Indeed, reports suggest that Johnson was only personally investigated for two events and that the police declined to investigate the ABBA party at all. The former senior police officer Brian Paddick has suggested that the police may have sought to help the Prime Minister and has launched a judicial review.

Finally, there is the media.

While the Daily Mirror and ITV News have driven this story from the beginning, the right-wing press has done everything to trivialise and mock it. Part of that, no doubt, springs from the revolving door between the media and No 10 – one of the illegal parties was, after all, honouring the now deputy editor of the Sun, James Slack. But it is also about naked partisanship.

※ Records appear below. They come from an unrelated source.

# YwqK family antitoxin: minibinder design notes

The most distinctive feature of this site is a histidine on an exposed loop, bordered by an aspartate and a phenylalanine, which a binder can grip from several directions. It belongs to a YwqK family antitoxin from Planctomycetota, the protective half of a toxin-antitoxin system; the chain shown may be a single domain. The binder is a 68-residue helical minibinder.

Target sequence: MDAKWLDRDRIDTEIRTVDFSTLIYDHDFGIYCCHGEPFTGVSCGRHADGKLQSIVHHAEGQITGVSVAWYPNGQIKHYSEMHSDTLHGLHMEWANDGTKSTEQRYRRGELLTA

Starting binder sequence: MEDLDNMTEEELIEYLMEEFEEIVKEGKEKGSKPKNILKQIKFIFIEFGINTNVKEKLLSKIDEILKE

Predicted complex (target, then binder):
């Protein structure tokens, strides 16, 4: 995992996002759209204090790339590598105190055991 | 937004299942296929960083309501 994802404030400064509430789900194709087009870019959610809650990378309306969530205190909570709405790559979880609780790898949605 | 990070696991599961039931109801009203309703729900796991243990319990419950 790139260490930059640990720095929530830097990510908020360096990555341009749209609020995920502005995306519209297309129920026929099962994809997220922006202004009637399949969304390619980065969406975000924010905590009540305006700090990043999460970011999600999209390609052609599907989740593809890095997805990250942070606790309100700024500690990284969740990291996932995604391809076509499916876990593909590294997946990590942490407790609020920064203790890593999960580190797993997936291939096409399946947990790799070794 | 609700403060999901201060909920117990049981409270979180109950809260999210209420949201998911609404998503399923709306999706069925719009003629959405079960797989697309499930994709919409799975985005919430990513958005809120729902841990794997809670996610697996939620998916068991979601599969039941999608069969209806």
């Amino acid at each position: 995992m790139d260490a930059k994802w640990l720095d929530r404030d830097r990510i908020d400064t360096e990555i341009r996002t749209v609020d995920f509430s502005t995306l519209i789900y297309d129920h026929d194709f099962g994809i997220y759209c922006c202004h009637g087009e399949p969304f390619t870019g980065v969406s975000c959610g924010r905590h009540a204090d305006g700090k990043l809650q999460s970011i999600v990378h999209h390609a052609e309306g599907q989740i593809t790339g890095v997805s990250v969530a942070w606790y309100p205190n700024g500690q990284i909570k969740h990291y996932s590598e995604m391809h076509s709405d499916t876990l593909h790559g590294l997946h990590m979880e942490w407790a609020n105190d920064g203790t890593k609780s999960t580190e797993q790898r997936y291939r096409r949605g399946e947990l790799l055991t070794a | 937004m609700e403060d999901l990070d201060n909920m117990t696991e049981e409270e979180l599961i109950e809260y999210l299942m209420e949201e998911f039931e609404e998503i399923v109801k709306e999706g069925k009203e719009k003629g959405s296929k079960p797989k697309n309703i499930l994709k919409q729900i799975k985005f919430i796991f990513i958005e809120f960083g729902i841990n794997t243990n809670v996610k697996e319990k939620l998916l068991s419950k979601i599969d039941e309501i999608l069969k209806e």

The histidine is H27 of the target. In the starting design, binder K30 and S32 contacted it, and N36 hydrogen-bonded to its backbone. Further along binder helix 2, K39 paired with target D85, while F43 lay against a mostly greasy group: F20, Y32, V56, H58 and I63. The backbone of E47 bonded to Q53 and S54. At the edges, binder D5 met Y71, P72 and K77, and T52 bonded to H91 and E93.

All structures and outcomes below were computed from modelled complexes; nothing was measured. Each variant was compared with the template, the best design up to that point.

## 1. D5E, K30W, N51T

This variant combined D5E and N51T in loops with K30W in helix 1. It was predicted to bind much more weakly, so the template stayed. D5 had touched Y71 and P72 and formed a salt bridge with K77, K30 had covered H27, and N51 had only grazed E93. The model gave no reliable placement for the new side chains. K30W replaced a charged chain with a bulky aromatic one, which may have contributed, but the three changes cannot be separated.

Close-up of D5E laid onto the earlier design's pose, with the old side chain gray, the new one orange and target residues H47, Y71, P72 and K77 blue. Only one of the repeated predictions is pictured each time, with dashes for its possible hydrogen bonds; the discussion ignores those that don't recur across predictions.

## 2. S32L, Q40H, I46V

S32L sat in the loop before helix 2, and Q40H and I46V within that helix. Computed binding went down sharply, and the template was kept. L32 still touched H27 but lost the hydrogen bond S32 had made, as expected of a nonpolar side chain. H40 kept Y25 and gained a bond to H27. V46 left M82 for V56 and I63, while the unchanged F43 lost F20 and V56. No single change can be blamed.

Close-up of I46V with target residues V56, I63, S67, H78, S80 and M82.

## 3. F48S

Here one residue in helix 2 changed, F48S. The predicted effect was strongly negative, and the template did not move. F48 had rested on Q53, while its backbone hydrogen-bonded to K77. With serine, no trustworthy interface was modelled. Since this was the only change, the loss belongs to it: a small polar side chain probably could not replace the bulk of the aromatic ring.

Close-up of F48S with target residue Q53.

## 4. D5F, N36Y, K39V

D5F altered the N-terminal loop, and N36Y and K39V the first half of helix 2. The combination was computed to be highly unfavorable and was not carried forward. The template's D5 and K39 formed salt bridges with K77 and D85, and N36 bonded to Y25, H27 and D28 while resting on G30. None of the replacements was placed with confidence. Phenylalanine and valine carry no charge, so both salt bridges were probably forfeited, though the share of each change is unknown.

The Daily Mail, in particular, devoted seven successive front pages to a curry eaten by Labour Leader Keir Starmer during an election campaign. But the day after Gray’s report revealed endemic law-breaking in Johnson’s No 10, the newspaper simply asked ‘Is That It?’. Much of Britain’s media is no longer interested in upholding standards – it solely wishes to defend its team.

Partygate represents a systemic failure of multiple British institutions at the same time. Boris Johnson drove and engineered the contamination, but it goes far beyond him. The poison will linger in the body politic long after he has finally vacated it.